▶ _TASK REQUIREMENTS_: Look through the records below for the line holding "The predicted binding". Write it out exactly, with each following line through the line holding "Modeling suggested that, upon".

▶ _Records from a data source_:
========================================

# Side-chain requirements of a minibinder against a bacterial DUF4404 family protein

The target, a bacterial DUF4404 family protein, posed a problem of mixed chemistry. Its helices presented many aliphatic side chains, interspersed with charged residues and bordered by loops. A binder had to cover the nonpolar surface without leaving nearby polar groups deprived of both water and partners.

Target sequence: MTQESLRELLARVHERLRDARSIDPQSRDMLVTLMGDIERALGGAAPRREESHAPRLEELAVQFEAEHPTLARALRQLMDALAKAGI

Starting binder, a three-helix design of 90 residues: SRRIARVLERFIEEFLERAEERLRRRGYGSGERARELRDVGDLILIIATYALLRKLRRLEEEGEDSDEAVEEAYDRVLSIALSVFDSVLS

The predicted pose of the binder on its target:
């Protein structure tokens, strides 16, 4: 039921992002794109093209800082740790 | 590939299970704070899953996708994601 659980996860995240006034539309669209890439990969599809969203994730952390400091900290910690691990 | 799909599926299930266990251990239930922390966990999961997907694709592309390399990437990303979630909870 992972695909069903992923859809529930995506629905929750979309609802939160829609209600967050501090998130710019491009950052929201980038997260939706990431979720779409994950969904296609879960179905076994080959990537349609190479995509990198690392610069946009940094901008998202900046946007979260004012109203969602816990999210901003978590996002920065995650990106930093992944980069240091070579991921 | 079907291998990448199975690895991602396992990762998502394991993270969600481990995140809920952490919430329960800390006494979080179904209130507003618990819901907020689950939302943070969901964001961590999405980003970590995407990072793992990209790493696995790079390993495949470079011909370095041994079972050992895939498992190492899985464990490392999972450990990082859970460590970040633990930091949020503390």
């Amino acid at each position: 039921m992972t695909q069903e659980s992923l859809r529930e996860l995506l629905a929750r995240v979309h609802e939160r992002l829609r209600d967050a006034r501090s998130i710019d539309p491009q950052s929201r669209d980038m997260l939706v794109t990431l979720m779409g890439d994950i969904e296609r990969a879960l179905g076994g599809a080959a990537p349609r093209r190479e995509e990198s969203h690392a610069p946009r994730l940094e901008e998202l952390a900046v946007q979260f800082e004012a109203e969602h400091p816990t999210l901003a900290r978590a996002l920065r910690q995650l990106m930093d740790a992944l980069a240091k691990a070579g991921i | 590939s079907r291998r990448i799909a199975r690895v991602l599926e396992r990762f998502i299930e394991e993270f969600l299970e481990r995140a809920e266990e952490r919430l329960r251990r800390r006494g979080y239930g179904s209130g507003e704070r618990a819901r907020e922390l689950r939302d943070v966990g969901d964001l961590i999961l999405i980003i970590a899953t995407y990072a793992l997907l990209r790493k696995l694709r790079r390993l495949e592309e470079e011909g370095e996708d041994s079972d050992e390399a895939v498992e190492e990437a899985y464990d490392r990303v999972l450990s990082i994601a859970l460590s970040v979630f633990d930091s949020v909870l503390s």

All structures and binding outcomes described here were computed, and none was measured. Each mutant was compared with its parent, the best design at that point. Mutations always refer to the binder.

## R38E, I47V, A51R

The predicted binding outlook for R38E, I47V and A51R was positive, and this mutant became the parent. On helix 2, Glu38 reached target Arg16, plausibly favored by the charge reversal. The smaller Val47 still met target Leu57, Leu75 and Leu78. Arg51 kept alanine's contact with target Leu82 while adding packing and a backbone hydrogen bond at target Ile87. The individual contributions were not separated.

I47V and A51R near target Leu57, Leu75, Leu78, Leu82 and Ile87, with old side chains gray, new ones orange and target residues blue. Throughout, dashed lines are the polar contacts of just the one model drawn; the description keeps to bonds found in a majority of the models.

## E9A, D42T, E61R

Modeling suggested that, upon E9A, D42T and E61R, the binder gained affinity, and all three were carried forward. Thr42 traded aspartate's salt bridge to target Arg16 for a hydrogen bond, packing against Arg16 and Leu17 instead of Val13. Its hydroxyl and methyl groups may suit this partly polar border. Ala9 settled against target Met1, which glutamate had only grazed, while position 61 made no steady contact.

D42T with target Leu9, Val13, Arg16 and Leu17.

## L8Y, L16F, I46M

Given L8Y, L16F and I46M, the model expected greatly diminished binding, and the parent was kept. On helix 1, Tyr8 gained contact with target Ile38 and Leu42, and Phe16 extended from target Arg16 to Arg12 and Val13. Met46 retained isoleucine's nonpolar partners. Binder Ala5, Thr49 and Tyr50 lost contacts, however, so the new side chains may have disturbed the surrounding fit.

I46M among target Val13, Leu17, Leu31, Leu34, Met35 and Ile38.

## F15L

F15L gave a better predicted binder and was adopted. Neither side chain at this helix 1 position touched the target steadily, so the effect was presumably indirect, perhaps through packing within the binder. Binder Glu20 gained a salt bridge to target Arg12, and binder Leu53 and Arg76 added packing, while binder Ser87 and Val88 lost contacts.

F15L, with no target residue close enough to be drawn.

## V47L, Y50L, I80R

========================================

▶ _TASK SOLUTION_:
The predicted binding outlook for R38E, I47V and A51R was positive, and this mutant became the parent. On helix 2, Glu38 reached target Arg16, plausibly favored by the charge reversal. The smaller Val47 still met target Leu57, Leu75 and Leu78. Arg51 kept alanine's contact with target Leu82 while adding packing and a backbone hydrogen bond at target Ile87. The individual contributions were not separated.

I47V and A51R near target Leu57, Leu75, Leu78, Leu82 and Ile87, with old side chains gray, new ones orange and target residues blue. Throughout, dashed lines are the polar contacts of just the one model drawn; the description keeps to bonds found in a majority of the models.

## E9A, D42T, E61R

Modeling suggested that, upon E9A, D42T and E61R, the binder gained affinity, and all three were carried forward. Thr42 traded aspartate's salt bridge to target Arg16 for a hydrogen bond, packing against Arg16 and Leu17 instead of Val13. Its hydroxyl and methyl groups may suit this partly polar border. Ala9 settled against target Met1, which glutamate had only grazed, while position 61 made no steady contact.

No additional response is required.